Además de empapuzarme de ensaimadas, suelo empapuzarme de buenos artículos, porque dicen que todo se va pegando. Los conservo en una carpeta roja, junto a los primeros dibujos de mis hijas y un ejemplar del “Solfeo de los solfeos” que apunta a pieza de museo. Anoche, desafiando a los ácaros del polvo, me dio por revolver. Y encontré una columna que me viene al pelo, publicada en la Vanguardia hace más de quince años. Omitiré el nombre del autor, hoy un venerable anciano, porque he decido regalar una sobrasada, sin diamantes, a quien adivine el nombre de quien lo firma; no soy yo. Va por ustedes, señores:
“Tras señalar que, para que haya políticos corruptos ha de haber ciudadanos corruptores, explico que la corrupción conviene combatirla, ante todo, en el interior de la propia conciencia. La democracia exige que un mínimo de ciudadanos posea eso que se llama responsabilidad moral. A diferencia de la responsabilidad jurídica, ésta no es una institución, sino una figura subjetiva. La responsabilidad moral tiene que ver con el margen de libertad de cada uno, remite a esa misteriosa relación que cada cual mantiene consigo mismo. Ahora bien, lo característico de nuestra época es que el espacio interior ya no viene presidido, como en los tiempos de Kant, por la llamada conciencia moral universal. Hoy cada cual tiene que inventar su propia conciencia, su propio sistema de valores, su topografía moral. Uno tiene que autodefinirse sabiendo que no hay valores absolutos.

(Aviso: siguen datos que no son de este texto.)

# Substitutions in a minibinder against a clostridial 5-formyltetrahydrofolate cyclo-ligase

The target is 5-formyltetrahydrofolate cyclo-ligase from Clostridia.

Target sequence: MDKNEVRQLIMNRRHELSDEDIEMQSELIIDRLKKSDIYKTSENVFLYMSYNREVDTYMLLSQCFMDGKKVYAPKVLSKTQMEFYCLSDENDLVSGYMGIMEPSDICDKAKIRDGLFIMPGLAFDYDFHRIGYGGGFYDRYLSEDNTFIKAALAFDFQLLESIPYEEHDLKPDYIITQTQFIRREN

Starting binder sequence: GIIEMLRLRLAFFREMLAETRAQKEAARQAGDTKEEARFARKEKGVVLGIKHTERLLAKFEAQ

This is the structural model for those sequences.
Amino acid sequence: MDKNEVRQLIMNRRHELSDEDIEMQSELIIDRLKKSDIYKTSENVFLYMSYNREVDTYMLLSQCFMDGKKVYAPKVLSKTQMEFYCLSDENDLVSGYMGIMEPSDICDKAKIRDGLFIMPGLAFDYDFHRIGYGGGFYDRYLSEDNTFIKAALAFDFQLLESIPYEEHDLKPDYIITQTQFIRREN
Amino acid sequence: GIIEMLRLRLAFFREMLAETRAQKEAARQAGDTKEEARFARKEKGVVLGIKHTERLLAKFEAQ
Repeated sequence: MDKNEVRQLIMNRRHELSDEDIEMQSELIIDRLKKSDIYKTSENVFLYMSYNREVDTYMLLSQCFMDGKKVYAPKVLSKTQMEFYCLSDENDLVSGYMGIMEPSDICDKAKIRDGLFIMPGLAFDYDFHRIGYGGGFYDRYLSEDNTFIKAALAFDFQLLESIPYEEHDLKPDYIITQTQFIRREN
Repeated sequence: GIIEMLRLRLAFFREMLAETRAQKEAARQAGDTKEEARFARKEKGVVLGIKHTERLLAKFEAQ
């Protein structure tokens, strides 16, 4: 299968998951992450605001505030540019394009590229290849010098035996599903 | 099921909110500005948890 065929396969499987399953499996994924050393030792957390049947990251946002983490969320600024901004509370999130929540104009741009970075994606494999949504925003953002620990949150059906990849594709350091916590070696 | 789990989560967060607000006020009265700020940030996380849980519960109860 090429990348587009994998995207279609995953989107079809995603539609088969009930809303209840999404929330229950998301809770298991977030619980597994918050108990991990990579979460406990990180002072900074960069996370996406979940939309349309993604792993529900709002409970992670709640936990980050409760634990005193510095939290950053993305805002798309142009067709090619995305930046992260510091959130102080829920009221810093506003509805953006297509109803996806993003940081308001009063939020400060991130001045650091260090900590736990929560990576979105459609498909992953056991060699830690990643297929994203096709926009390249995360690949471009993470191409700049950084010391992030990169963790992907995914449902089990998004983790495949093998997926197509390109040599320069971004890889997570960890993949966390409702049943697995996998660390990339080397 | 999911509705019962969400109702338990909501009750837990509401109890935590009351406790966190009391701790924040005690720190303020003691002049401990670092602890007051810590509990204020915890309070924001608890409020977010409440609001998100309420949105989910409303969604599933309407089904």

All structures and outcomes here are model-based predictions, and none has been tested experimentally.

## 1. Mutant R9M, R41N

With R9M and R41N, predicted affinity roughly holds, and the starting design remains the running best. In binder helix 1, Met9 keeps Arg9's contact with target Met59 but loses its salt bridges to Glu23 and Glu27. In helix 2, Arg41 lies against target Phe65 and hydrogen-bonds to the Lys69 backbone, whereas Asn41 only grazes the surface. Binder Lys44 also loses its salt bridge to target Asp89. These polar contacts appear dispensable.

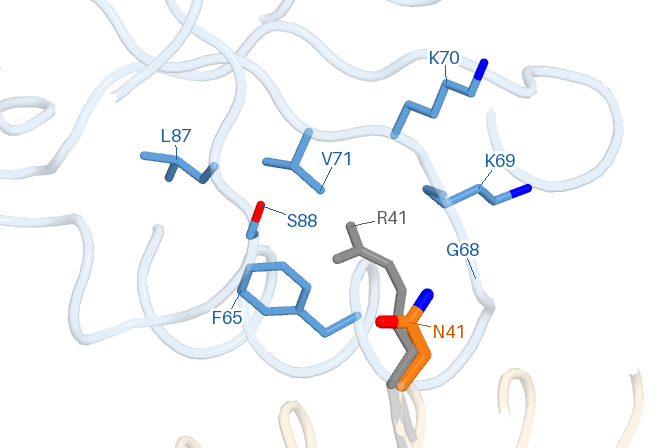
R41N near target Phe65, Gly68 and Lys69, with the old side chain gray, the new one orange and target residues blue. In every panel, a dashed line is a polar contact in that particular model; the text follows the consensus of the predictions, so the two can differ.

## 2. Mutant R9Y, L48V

Lamentablemente, esta autodefinición suele discurrir por los caminos más gregarios. La mayoría de las personas son puros autómatas al servicio del egoísmo competitivo institucionalizado. Y ese sí es un buen humus para la corrupción, una amenaza interna para la democracia y para las instituciones. La corrupción es el síntoma de los vicios del Estado, pero también de un cuerpo social con abundancia de personas sin ese margen interior. En un régimen de libertades, en un marco de pluralismo, los códigos morales son relativos; por eso exige, precisamente, un plus de creatividad para que cada uno invente, por su cuenta y riesgo, su identidad y su consistencia, su responsabilidad moral. La democracia es hoy antes una manera de vivir que una forma de gobierno”.